# WHAT TO WORK ON
Starting with the line that contains "Leu14 to Met, overlaid" and stopping after the line that contains "## Trial 2: Phe51 and Phe52", return each line below exactly as written, with no others.

# Items from a dataset

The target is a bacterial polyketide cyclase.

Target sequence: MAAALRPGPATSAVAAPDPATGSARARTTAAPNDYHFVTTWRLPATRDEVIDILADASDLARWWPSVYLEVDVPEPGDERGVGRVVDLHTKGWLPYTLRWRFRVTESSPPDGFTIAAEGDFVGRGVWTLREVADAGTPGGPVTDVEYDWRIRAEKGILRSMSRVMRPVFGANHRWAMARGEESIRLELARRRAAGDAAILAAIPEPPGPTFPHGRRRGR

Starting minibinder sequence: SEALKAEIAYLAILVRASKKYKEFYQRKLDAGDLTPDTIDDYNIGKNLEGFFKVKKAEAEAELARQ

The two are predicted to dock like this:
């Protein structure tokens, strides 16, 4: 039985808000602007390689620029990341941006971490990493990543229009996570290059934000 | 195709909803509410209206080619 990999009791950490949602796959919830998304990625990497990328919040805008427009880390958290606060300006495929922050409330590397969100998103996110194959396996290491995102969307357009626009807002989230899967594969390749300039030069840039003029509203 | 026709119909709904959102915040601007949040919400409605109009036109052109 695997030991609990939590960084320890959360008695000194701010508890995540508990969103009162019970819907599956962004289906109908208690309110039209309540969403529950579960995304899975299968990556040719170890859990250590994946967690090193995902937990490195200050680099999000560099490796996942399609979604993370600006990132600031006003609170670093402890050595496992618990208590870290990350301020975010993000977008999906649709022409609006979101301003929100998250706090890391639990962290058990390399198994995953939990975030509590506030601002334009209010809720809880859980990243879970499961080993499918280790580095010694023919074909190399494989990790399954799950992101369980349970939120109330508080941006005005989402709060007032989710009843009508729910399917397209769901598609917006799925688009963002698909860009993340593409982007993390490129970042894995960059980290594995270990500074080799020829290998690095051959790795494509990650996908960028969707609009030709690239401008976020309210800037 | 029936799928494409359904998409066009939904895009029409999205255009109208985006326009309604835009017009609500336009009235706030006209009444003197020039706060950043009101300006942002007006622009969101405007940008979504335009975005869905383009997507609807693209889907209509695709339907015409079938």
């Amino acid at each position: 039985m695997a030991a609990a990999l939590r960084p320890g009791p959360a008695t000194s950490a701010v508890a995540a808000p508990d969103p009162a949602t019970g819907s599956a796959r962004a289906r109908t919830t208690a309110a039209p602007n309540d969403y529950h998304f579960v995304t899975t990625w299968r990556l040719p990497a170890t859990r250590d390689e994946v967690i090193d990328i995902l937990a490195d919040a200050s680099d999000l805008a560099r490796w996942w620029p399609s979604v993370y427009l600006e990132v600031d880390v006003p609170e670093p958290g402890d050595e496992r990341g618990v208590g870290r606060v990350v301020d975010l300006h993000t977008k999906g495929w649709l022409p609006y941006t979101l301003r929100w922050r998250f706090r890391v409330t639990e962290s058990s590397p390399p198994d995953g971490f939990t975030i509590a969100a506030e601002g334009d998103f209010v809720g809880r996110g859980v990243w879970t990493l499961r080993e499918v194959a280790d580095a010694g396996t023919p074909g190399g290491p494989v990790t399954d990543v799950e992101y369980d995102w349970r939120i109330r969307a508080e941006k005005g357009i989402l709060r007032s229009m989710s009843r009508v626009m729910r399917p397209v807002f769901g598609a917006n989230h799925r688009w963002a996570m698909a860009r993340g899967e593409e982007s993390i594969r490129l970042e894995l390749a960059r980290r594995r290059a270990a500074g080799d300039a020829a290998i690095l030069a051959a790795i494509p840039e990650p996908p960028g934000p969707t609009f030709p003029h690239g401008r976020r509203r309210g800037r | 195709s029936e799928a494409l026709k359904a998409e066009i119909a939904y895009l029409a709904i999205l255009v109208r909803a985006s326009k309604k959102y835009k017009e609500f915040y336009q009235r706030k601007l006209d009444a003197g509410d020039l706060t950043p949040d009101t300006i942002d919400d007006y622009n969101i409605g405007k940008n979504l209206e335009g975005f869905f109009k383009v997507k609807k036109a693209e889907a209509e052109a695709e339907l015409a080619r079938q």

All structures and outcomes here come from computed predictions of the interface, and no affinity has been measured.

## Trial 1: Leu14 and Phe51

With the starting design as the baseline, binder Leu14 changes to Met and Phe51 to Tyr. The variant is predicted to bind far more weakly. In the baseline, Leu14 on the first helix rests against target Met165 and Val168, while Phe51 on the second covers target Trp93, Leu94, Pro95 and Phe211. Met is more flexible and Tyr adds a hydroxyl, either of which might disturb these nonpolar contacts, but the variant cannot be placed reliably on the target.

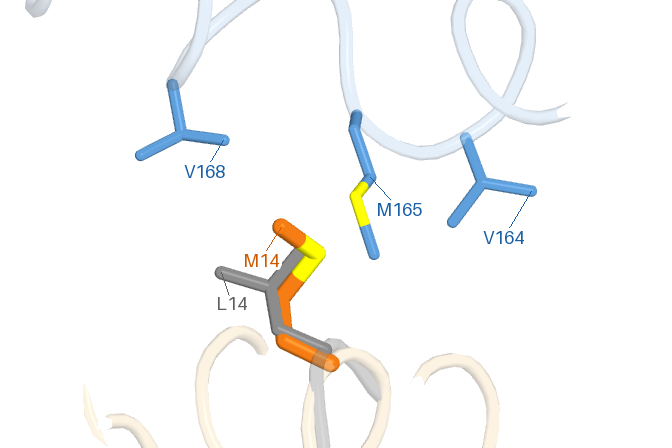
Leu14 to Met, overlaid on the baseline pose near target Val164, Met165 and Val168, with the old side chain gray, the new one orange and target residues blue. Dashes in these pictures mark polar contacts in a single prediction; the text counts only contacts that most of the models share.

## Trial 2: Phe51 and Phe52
--
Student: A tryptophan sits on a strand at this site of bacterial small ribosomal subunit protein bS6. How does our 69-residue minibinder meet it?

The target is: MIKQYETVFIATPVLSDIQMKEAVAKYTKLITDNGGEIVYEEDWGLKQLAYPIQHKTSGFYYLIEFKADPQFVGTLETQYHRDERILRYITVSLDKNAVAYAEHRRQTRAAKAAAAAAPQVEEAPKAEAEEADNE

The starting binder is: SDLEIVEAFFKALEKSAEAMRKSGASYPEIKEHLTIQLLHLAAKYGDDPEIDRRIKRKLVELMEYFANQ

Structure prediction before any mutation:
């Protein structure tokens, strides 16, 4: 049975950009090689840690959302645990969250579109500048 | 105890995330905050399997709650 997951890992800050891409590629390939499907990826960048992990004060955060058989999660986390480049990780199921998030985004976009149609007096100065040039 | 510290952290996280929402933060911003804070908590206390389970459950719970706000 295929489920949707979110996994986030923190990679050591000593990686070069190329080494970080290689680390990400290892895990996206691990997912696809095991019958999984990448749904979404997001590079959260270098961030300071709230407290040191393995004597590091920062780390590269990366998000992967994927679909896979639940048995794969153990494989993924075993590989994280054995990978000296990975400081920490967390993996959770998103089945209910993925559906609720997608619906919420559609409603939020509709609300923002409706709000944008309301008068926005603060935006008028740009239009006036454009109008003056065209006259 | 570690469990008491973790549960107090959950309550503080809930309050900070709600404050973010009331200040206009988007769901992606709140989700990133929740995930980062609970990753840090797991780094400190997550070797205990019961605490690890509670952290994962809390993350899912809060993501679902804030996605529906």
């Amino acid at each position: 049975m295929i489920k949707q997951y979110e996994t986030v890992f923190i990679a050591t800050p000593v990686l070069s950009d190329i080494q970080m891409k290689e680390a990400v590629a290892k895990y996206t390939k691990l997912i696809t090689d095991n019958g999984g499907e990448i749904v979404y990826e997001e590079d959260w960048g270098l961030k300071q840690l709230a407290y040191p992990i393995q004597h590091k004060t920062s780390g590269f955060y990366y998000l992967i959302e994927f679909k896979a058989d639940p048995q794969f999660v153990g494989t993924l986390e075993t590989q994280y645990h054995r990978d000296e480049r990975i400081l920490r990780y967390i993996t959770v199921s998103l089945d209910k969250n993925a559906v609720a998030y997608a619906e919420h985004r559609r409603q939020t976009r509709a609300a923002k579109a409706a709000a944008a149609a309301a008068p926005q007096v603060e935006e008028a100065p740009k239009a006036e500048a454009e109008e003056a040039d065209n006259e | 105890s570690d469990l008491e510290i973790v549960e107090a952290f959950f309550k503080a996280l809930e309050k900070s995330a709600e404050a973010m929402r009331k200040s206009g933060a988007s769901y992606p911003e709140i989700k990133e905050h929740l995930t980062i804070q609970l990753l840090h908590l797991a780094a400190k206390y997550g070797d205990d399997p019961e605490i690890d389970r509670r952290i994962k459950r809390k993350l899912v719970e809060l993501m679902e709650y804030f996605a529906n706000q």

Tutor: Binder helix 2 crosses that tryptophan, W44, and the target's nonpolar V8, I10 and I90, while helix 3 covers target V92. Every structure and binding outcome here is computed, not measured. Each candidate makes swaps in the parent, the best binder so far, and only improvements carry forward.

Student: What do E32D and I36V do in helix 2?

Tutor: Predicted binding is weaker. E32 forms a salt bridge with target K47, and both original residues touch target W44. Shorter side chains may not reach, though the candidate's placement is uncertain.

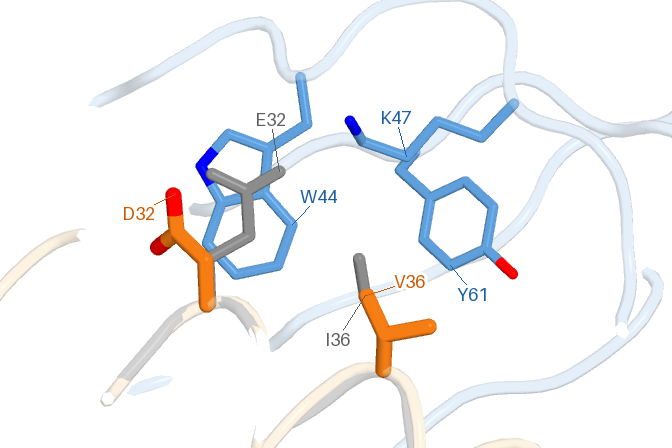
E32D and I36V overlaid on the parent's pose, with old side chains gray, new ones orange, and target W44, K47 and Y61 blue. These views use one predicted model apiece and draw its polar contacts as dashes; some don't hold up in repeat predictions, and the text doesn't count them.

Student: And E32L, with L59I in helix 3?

# ANSWER TO THIS PROBLEM
Leu14 to Met, overlaid on the baseline pose near target Val164, Met165 and Val168, with the old side chain gray, the new one orange and target residues blue. Dashes in these pictures mark polar contacts in a single prediction; the text counts only contacts that most of the models share.

## Trial 2: Phe51 and Phe52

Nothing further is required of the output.